Bilindiği üzere 6100 sayılı Hukuk Muhakemeleri Kanunu’nun 297/1-c. maddesi, bir mahkeme hükmünün kapsamının ne şekilde olması gerektiğini açıklamıştır. 6100 sayılı Hukuk Muhakemeleri Kanunu’nun “Hükmün Kapsamı” başlıklı 297. maddesinde:
“(1) Hüküm "Türk Milleti Adına" verilir ve bu ibareden sonra aşağıdaki hususları kapsar:
a)Hükmü veren mahkeme ile hâkim veya hâkimlerin ve zabıt kâtibinin ad ve soyadları ile sicil numaraları, mahkeme çeşitli sıfatlarla görev yapıyorsa hükmün hangi sıfatla verildiğini,
b)Tarafların ve davaya katılanların kimlikleri ile Türkiye Cumhuriyeti kimlik numarası, varsa kanuni temsilci ve vekillerinin ad ve soyadları ile adreslerini,
c)Tarafların iddia ve savunmalarının özetini, anlaştıkları ve anlaşamadıkları hususları, çekişmeli vakıalar hakkında toplanan delilleri, delillerin tartışılması ve değerlendirilmesini, sabit görülen vakıalarla bunlardan çıkarılan sonuç ve hukuki sebepleri,
ç)Hüküm sonucu, yargılama giderleri ile taraflardan alınan avansın harcanmayan kısmının iadesi, varsa kanun yolları ve süresini,
d)Hükmün verildiği tarih ve hâkim veya hâkimlerin ve zabıt kâtibinin imzalarını,
e)Gerekçeli kararın yazıldığı tarihi,
(2)Hükmün sonuç kısmında, gerekçeye ait herhangi bir söz tekrar edilmeksizin, taleplerden her biri hakkında verilen hükümle, taraflara yüklenen borç ve tanınan hakların, sıra numarası altında; açık, şüphe ve tereddüt uyandırmayacak şekilde gösterilmesi gereklidir.” düzenlemesi getirilmiştir.

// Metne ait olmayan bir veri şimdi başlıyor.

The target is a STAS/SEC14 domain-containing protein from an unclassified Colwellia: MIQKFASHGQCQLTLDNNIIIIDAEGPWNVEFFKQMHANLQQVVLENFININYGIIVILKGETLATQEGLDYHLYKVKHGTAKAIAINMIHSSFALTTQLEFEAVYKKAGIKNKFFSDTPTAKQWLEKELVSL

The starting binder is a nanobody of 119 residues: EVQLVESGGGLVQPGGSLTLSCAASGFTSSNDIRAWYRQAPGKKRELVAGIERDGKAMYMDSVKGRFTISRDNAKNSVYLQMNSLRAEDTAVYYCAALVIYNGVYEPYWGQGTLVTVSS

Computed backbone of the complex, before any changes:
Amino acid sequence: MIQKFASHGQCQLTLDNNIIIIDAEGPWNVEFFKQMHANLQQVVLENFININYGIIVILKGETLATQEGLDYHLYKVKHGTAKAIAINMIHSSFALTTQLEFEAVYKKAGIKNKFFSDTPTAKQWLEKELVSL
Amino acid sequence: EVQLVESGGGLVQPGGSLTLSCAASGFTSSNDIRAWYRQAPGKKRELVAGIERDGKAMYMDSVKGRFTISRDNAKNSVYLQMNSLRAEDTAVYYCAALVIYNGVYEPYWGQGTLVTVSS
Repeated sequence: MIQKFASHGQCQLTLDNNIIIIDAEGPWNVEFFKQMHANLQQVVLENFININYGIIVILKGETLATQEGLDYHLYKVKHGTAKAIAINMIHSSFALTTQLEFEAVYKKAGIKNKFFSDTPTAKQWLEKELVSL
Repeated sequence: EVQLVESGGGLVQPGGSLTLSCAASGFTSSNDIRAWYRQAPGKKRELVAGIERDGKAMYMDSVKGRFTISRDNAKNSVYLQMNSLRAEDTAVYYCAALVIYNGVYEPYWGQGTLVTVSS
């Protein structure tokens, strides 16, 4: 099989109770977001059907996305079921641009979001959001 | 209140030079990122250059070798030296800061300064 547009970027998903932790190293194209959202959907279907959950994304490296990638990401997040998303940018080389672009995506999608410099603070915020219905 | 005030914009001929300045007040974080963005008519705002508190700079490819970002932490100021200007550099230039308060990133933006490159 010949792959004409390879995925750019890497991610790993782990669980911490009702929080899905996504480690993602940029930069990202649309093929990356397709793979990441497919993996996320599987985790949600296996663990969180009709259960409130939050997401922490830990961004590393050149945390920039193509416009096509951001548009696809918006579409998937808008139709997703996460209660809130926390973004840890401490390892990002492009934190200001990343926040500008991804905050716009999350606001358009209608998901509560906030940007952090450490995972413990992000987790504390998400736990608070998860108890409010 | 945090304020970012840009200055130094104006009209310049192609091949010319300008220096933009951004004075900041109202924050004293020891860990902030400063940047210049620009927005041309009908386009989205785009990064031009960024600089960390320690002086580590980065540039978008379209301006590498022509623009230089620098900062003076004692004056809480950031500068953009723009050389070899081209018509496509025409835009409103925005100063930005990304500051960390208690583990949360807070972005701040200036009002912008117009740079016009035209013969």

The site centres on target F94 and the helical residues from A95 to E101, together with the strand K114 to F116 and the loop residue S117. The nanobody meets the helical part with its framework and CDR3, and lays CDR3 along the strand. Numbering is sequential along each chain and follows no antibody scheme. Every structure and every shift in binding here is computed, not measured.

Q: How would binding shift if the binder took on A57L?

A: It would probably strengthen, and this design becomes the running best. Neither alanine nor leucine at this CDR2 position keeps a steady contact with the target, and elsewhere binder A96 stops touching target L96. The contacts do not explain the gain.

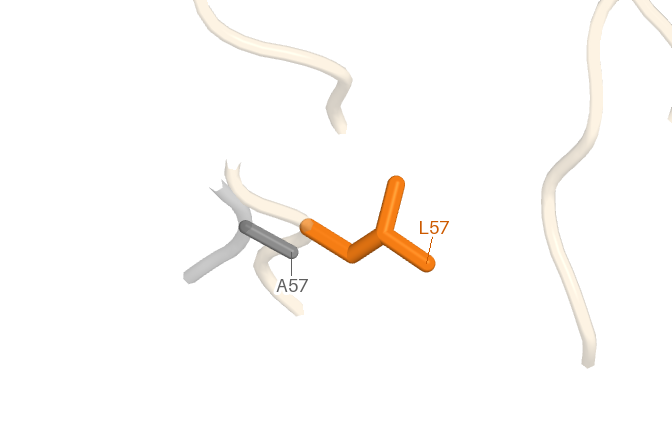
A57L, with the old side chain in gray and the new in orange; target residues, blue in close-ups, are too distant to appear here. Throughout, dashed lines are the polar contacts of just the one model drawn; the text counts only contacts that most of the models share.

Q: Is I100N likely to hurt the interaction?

Buna göre bir mahkeme hükmünde, tarafların iddia ve savunmalarının özetinin, anlaştıkları ve anlaşamadıkları hususların, çekişmeli vakıalar hakkında toplanan delillerin, delillerin tartışılması ve değerlendirilmesinin, sabit görülen vakıalarla, bunlardan çıkarılan sonuç ve hukuki sebeplerin birer birer, şüphe ve tereddüt uyandırmayacak şekilde hükümde gösterilmesi gereklidir.
Somut olayda, davacı tarafça davalı şirket nezdinde geçen kesintisiz ve sürekli hizmetin tespiti dava edilmiştir. İhtilaf konusu dönem içerisinde (15.04.2008-23.02.2010 tarihleri arasında) davalı şirket işyerince 13.03.2009-23.02.2010 tarihleri arasında davacı adına Kurum'a tam gün üzerinden hizmet bildiriminde bulunulmuştur. Bu takdirde Mahkemece, Kuruma bildirilen hizmet süreleri yönünden infazda tereddüt uyandıracak ve mükerrer tespite meydan verecek şekilde hüküm kurulması, usul ve yasaya aykırı olup bu durum bozma nedenidir.
Ne var ki; bu aykırılığın giderilmesi yeniden yargılamayı gerektirmediğinden karar bozulmamalı, 6100 sayılı Hukuk Muhakemeleri Kanununun 370/2. maddesi gereğince verilen karar düzeltilerek onanmalıdır.
SONUÇ : ... Bölge Adliye Mahkemesi 10 Hukuk Dairesi kararının 2 numaralı bendinde yer alan “23/02/2010” tarihinin silinerek yerine gelmek üzere “12.03.2009” tarihinin yazılmasına ve hükmün bu şekli ile DÜZELTİLEREK ONANMASINA, dosyanın kararı veren İlk Derece Mahkemesine gönderilmesine, temyiz harcının istek halinde temyiz eden ilgililere iadesine 24.02.2022 gününde oybirliğiyle karar verildi.